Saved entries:

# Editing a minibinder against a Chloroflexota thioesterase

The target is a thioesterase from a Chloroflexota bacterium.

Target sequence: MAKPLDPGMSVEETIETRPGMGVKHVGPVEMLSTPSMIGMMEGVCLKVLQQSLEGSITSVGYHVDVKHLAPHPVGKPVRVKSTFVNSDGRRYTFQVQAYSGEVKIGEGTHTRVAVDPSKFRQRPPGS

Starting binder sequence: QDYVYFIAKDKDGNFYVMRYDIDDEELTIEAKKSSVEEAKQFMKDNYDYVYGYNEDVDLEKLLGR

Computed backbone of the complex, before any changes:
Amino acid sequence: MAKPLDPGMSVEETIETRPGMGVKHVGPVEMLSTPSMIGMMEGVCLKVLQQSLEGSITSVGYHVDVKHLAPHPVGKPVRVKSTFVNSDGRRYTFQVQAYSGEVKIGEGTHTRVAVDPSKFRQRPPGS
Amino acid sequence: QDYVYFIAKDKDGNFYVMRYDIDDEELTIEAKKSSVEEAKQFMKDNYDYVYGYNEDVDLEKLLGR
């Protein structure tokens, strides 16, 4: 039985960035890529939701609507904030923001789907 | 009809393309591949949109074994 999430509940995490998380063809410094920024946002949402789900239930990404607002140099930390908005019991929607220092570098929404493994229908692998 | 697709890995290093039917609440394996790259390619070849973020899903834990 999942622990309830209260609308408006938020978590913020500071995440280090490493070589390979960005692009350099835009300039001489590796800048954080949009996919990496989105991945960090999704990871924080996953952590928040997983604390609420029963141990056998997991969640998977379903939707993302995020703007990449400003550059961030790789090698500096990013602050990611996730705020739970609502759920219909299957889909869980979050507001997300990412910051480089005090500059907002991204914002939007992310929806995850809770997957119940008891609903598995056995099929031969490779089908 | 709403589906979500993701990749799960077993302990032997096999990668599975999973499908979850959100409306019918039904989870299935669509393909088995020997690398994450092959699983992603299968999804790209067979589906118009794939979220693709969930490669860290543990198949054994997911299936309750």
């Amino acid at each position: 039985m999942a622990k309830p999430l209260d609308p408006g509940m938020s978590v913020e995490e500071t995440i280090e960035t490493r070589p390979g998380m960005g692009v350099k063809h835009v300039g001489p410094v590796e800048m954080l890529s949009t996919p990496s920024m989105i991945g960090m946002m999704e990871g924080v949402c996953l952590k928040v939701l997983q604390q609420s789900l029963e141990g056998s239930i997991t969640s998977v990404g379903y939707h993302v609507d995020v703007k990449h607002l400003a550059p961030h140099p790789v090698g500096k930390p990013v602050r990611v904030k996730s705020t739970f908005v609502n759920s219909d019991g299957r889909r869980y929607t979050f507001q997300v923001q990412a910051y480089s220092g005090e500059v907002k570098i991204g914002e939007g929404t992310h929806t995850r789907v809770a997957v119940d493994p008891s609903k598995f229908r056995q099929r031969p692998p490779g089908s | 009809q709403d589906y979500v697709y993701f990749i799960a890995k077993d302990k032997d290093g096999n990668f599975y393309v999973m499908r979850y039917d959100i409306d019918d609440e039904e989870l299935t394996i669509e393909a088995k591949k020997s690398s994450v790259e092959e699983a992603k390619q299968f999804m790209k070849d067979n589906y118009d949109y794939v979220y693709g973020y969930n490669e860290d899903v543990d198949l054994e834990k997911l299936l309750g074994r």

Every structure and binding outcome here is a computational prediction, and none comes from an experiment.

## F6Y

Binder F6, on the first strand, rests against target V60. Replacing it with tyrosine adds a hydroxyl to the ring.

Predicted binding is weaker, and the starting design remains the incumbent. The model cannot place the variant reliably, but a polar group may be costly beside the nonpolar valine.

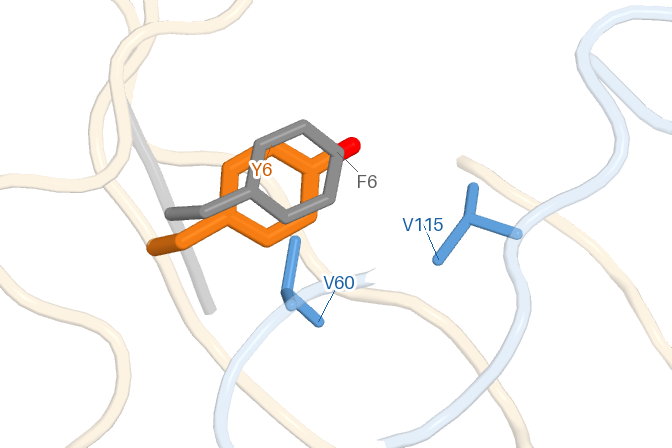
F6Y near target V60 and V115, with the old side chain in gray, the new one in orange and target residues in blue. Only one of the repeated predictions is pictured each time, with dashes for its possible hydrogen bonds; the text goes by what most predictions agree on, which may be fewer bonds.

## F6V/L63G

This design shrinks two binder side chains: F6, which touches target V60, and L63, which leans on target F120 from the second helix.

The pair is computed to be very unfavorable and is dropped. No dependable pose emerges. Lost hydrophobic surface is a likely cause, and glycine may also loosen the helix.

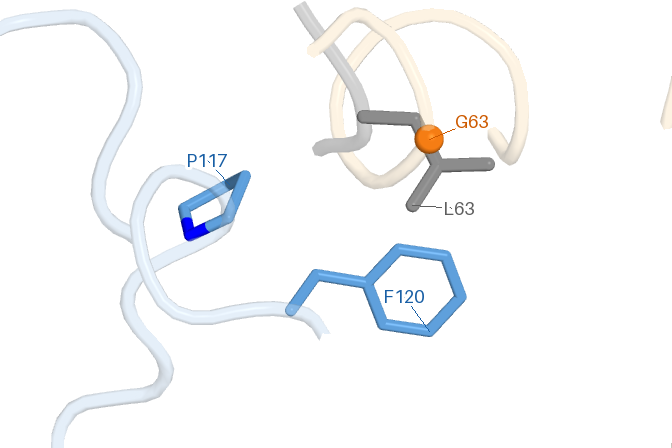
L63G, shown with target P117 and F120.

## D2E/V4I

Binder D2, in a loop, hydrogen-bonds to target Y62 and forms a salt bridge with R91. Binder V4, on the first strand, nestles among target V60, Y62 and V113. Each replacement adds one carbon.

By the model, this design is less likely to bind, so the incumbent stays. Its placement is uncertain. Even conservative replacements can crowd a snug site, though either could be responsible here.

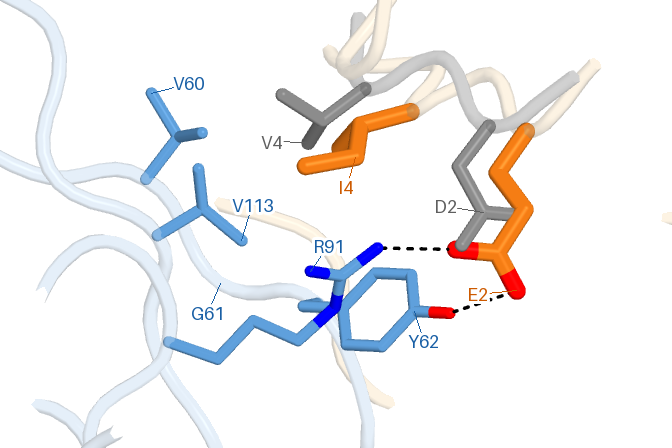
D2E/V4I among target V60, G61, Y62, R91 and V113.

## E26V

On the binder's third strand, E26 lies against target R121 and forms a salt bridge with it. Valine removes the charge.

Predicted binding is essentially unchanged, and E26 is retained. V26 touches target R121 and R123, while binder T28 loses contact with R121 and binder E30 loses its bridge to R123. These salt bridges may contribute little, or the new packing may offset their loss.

...

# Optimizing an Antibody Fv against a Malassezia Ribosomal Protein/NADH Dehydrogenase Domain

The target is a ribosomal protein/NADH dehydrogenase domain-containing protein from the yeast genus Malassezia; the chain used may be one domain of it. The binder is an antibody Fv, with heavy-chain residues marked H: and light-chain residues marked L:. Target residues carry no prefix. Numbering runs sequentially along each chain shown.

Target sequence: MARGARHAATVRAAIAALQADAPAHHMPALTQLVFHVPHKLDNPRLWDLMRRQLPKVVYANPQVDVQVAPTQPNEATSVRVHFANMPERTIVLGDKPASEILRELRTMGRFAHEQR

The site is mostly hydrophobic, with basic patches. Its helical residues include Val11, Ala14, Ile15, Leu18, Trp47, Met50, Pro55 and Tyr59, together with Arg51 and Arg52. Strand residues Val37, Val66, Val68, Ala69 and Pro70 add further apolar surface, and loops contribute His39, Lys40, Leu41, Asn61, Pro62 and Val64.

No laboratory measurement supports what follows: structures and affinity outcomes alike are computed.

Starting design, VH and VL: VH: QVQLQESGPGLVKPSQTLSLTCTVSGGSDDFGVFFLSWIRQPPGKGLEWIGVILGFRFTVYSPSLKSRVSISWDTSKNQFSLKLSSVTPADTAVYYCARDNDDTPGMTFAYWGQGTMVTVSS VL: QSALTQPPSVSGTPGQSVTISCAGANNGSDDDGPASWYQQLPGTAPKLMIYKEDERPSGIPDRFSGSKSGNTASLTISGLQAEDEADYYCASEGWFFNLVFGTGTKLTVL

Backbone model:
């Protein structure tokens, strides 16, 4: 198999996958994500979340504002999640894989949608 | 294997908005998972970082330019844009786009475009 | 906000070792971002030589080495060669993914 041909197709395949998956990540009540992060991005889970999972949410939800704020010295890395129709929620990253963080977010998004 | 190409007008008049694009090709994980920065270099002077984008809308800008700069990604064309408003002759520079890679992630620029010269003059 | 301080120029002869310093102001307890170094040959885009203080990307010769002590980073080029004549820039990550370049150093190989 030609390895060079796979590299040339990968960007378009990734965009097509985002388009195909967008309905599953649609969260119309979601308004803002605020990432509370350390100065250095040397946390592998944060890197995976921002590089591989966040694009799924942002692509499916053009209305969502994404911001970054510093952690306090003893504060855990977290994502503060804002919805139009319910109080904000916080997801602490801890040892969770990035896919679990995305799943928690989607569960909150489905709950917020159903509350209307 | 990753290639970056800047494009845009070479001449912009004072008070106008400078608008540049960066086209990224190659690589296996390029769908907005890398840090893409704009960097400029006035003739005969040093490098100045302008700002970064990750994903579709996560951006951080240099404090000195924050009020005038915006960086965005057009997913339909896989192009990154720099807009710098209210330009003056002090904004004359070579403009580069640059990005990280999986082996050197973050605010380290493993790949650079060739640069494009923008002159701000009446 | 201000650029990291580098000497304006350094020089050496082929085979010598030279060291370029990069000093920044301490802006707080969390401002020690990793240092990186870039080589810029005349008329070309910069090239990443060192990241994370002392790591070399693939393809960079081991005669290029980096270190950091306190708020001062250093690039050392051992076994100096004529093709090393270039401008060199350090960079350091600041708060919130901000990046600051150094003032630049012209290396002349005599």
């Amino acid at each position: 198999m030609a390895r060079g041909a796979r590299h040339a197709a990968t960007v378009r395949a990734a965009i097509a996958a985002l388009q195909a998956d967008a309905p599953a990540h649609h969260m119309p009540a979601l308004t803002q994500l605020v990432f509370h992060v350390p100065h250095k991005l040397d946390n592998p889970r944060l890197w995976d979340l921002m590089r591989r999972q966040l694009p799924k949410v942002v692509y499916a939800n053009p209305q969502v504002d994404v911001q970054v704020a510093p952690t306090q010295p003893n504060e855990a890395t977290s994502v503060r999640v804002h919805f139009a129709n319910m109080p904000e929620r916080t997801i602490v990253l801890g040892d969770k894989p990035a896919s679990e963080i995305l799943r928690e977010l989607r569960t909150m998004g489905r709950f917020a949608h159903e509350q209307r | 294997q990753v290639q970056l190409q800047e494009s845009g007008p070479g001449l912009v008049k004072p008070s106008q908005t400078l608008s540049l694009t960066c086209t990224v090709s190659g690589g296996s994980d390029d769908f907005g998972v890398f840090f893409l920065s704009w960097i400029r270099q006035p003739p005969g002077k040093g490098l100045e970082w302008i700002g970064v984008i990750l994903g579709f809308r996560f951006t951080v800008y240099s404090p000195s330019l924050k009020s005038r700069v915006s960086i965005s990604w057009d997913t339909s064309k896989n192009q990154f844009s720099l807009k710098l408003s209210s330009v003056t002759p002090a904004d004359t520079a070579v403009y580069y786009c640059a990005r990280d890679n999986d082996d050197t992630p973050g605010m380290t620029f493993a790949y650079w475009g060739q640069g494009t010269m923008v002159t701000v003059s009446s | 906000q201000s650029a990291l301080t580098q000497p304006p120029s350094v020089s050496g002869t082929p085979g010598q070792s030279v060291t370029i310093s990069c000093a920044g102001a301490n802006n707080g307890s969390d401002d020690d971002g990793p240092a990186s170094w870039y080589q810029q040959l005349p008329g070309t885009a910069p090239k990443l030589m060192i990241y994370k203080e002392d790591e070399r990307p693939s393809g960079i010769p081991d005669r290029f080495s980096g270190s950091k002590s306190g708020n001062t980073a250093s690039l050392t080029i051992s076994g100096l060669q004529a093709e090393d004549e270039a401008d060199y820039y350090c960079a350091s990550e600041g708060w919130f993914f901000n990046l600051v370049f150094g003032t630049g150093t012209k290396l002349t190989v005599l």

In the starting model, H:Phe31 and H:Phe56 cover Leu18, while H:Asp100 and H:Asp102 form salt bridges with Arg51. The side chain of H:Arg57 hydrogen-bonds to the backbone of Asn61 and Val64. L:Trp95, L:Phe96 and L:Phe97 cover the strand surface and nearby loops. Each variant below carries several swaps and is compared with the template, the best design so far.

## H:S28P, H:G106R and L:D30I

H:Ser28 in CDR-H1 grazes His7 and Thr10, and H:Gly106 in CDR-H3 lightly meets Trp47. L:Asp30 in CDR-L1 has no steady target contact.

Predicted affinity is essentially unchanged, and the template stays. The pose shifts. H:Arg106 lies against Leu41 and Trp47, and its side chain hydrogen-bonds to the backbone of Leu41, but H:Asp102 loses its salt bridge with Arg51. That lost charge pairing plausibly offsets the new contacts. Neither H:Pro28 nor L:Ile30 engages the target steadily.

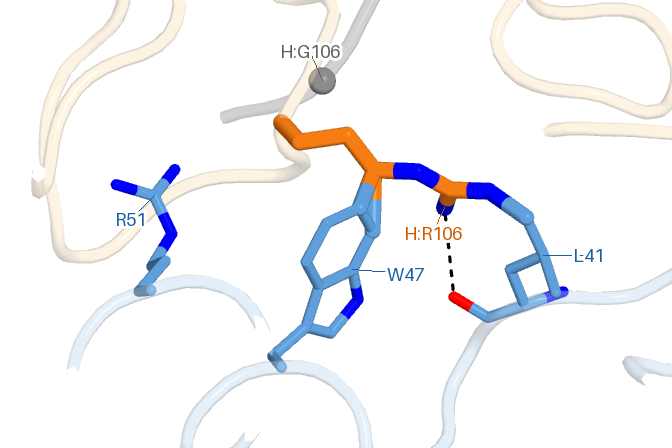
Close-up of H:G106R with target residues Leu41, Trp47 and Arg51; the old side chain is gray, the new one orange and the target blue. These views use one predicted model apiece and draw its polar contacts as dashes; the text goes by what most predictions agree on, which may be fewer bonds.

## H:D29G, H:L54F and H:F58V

## ACTIVITY:
Copy every line above that includes the string "residues".

## RESPONSE AREA:
F6Y near target V60 and V115, with the old side chain in gray, the new one in orange and target residues in blue. Only one of the repeated predictions is pictured each time, with dashes for its possible hydrogen bonds; the text goes by what most predictions agree on, which may be fewer bonds.
The target is a ribosomal protein/NADH dehydrogenase domain-containing protein from the yeast genus Malassezia; the chain used may be one domain of it. The binder is an antibody Fv, with heavy-chain residues marked H: and light-chain residues marked L:. Target residues carry no prefix. Numbering runs sequentially along each chain shown.
The site is mostly hydrophobic, with basic patches. Its helical residues include Val11, Ala14, Ile15, Leu18, Trp47, Met50, Pro55 and Tyr59, together with Arg51 and Arg52. Strand residues Val37, Val66, Val68, Ala69 and Pro70 add further apolar surface, and loops contribute His39, Lys40, Leu41, Asn61, Pro62 and Val64.
Close-up of H:G106R with target residues Leu41, Trp47 and Arg51; the old side chain is gray, the new one orange and the target blue. These views use one predicted model apiece and draw its polar contacts as dashes; the text goes by what most predictions agree on, which may be fewer bonds.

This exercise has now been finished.